I struggle for so many years just to lose weight though I am not overweight or obese. I gain some then after a couple of months lose some... I became frustrated. I cannot maintain the weight and the body figure that I desire. I cannot see myself in a two-piece bikini without worrying the fats around my waist rolling as I run and jump. I cannot look my face at the mirror not thinking how it became blotted.
I do worry a lot and I want to worry not.. Although I know as nurse that I have an appropriate weight for my height but I still can't help myself to think of losing weight. I tried a lot of things just to achieve the figure I want, well except for cosmetic surgery because I can't afford that, but to no avail.
Now, I am 30 and still struggling. But there are a lot of things that I realized as I strongly pursue my desire to be curvaceous. I learned that it is the determination that can make it happen. Whatever diet programs or exercises I am in, it will be useless if without determination and I am lack of that. I do think much of my physical aspect which sometimes I forgot that I needed to prioritized my health more than anything else.

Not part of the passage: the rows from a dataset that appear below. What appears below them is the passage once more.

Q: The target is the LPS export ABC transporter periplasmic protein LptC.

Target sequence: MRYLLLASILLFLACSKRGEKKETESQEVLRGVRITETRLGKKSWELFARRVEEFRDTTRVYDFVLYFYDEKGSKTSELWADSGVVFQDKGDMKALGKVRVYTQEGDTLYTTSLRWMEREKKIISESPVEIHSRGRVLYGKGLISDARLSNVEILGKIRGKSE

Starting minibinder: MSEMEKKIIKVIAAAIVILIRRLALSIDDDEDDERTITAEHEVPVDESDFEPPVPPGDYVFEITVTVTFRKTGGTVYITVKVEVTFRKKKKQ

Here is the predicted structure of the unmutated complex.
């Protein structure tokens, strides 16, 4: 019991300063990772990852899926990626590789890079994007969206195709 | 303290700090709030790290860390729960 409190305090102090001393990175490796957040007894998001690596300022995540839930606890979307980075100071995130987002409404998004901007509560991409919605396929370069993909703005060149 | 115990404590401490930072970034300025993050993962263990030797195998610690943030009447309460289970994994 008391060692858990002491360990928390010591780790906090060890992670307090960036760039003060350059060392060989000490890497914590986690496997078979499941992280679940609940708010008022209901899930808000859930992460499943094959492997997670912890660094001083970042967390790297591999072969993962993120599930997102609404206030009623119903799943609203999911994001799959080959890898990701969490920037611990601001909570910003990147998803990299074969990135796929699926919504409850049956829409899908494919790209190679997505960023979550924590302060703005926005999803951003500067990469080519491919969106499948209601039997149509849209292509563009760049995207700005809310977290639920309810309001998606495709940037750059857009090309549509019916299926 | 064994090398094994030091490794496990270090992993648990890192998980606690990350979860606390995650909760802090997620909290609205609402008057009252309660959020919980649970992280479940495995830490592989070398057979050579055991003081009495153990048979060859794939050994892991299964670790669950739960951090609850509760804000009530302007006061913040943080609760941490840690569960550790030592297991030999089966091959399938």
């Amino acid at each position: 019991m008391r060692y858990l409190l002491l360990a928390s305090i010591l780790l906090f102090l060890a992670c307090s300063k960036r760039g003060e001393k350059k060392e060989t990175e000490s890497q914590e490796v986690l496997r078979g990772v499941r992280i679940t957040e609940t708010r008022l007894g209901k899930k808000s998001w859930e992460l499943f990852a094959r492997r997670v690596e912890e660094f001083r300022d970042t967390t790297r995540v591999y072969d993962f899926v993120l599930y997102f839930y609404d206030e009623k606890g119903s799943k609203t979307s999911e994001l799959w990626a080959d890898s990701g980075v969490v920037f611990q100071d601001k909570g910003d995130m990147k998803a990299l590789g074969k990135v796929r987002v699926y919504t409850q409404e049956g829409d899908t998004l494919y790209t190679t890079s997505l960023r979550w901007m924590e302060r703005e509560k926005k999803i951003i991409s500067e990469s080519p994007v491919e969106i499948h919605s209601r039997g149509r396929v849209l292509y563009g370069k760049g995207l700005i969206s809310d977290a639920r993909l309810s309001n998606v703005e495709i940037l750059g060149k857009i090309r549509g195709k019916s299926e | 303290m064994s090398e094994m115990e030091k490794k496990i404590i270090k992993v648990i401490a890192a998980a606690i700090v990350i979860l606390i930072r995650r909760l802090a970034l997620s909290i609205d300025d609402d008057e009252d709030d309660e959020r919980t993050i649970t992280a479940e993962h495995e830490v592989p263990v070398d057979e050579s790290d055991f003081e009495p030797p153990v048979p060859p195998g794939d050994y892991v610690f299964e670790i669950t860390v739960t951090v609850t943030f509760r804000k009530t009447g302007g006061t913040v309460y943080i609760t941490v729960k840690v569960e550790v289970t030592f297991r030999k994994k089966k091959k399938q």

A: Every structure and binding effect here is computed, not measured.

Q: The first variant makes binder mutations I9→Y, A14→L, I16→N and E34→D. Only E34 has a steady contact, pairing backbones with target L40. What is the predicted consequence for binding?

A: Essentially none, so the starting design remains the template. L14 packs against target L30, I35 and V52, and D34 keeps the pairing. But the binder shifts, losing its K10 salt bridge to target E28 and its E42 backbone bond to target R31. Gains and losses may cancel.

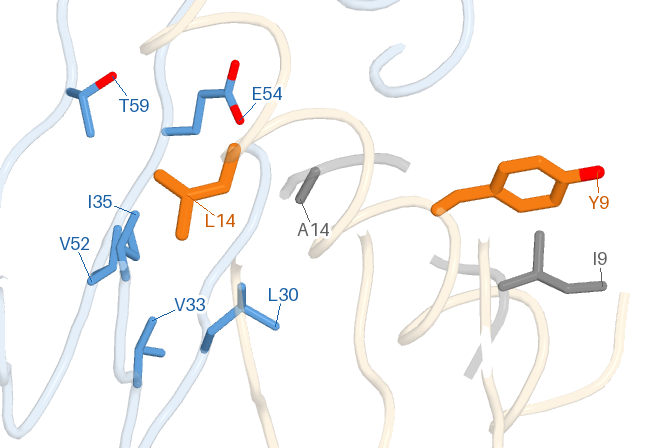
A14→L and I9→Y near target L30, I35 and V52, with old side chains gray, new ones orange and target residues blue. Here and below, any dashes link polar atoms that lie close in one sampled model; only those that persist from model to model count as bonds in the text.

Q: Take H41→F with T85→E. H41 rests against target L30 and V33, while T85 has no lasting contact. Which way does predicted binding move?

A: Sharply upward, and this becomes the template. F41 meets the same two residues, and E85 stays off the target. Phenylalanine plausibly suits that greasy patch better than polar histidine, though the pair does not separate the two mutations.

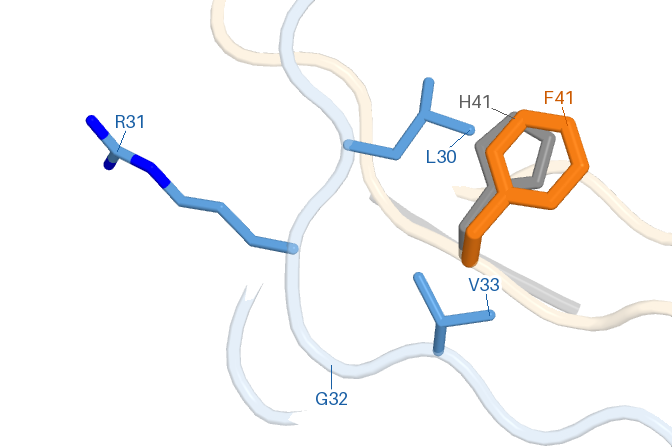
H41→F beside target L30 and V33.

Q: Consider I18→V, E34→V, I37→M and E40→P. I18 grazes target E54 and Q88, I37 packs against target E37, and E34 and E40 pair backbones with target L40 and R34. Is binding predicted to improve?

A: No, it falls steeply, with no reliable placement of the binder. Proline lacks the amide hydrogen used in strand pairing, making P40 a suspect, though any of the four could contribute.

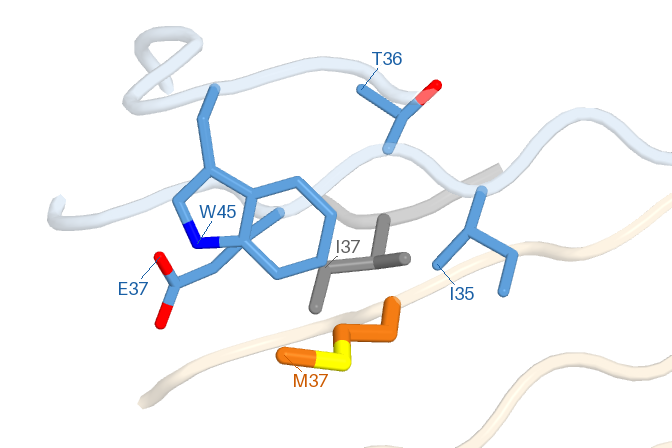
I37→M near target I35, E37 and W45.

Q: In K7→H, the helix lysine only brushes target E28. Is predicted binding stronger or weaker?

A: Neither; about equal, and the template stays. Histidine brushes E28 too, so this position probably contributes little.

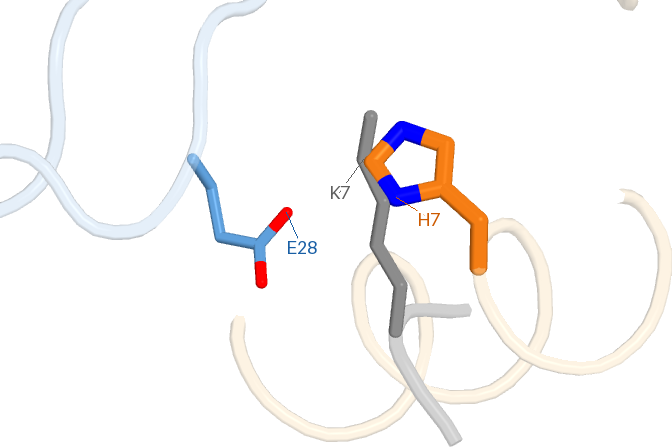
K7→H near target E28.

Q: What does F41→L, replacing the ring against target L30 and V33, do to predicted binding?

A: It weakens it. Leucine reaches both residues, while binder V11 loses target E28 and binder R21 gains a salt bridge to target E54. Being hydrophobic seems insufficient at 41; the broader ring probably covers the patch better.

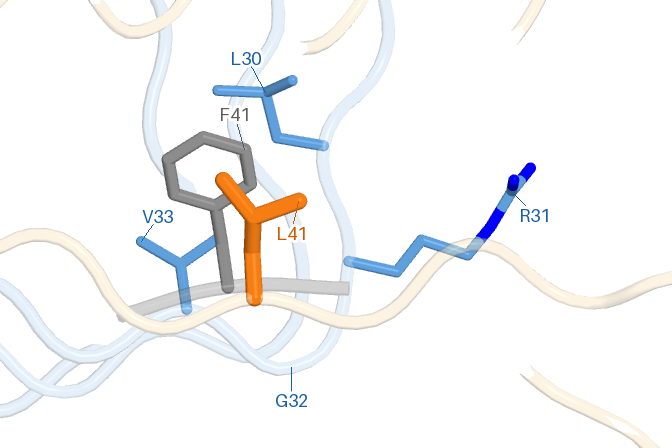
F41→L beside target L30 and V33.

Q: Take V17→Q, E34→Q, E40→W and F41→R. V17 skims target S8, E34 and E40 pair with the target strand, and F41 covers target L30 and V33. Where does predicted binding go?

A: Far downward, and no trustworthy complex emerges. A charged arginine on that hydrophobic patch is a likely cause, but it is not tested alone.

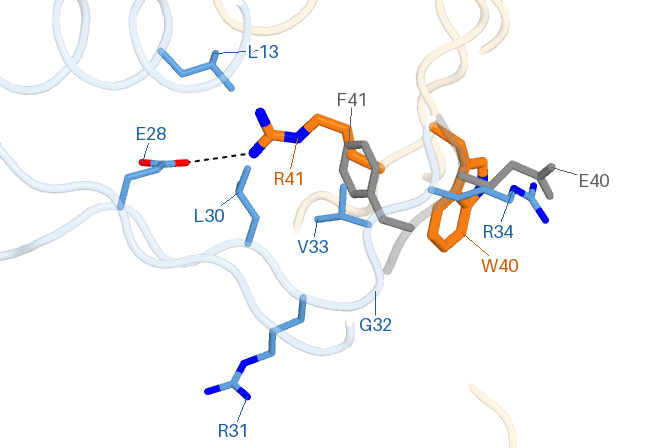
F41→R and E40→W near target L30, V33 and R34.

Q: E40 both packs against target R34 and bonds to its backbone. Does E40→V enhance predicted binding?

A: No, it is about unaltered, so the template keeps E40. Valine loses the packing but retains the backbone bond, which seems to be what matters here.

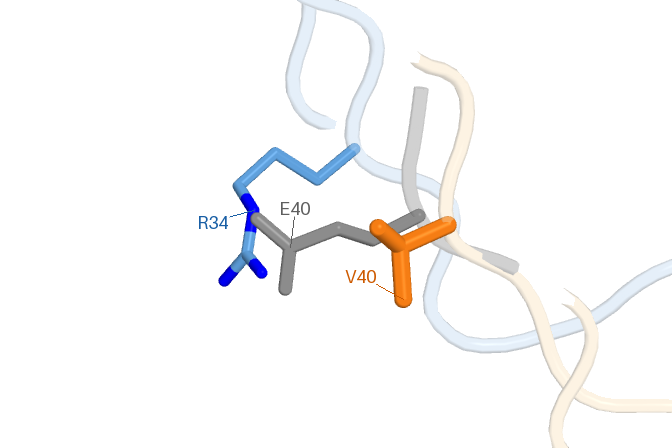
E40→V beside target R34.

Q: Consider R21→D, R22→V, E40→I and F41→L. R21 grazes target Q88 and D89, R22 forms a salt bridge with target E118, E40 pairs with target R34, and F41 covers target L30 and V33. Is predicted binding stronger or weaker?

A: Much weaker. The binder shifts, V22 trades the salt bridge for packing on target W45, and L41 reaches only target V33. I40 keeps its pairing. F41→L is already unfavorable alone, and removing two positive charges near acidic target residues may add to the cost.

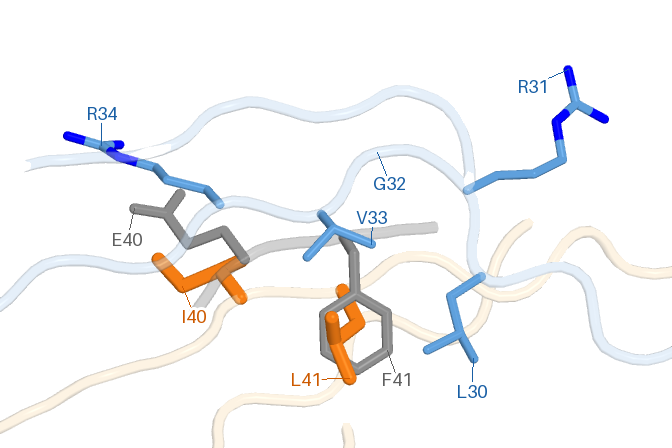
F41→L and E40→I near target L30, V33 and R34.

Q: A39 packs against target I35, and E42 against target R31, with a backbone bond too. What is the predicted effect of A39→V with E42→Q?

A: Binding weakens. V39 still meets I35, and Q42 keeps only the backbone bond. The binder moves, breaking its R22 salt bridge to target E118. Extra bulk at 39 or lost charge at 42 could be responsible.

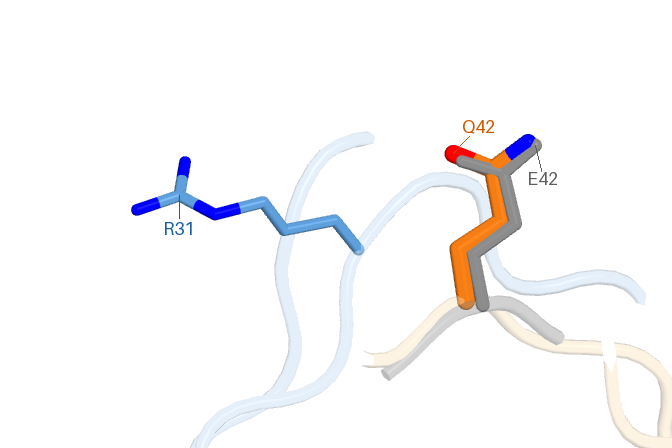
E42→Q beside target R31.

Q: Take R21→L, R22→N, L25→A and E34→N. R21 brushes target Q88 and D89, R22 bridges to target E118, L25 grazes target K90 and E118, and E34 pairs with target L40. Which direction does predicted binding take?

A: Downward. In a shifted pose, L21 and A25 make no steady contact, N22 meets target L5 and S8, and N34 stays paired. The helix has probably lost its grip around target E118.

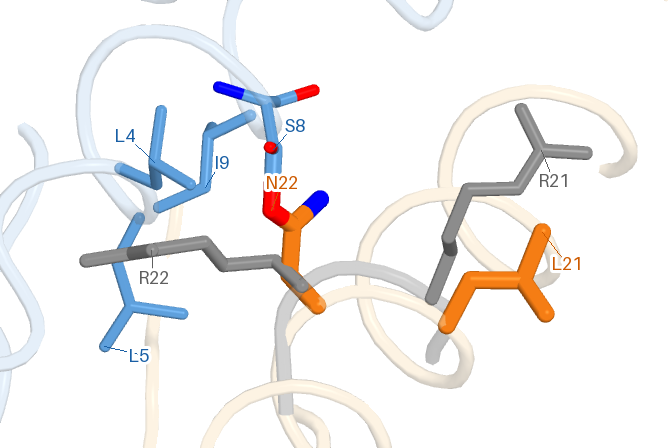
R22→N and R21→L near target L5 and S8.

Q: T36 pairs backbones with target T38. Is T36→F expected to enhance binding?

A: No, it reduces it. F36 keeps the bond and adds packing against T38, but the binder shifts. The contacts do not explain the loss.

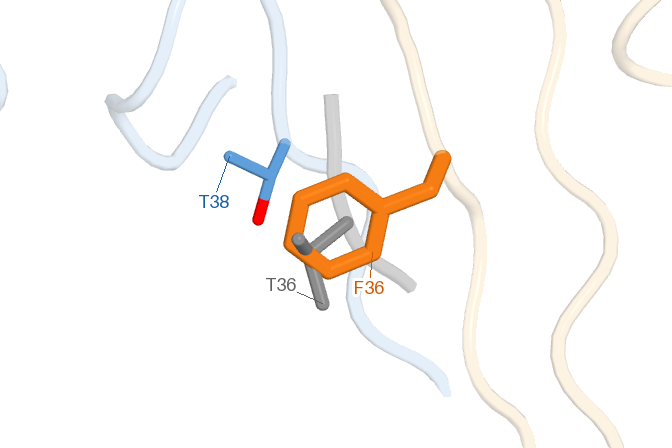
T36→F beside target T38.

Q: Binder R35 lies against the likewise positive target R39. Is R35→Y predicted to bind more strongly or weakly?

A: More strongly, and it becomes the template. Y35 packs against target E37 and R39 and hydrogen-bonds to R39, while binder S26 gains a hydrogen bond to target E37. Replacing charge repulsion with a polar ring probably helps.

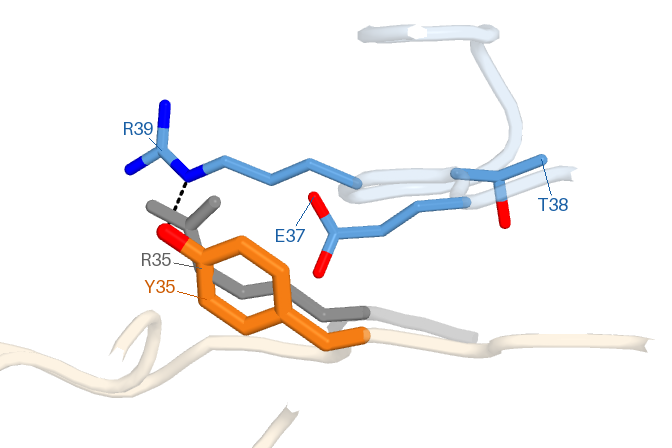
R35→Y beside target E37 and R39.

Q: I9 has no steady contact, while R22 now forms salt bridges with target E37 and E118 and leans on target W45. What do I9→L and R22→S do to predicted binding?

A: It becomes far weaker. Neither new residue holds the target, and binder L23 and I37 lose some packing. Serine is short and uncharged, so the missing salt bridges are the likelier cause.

Now for me, the best diet in the world is a balanced diet. It should be with the six essential nutrients which are the carbohydrates, fats, protein, water, minerals and vitamins that our body needs for energy. People tend to gain weight because they eat more than the dietary prescription. Maintaining the balanced diet that is right for the weight plus exercise would mean a desirable weight.
Although now I still think of my disproportioned, shall I say it, figure but I have already begun to think how lucky I am that I am healthy and that alone makes me happy.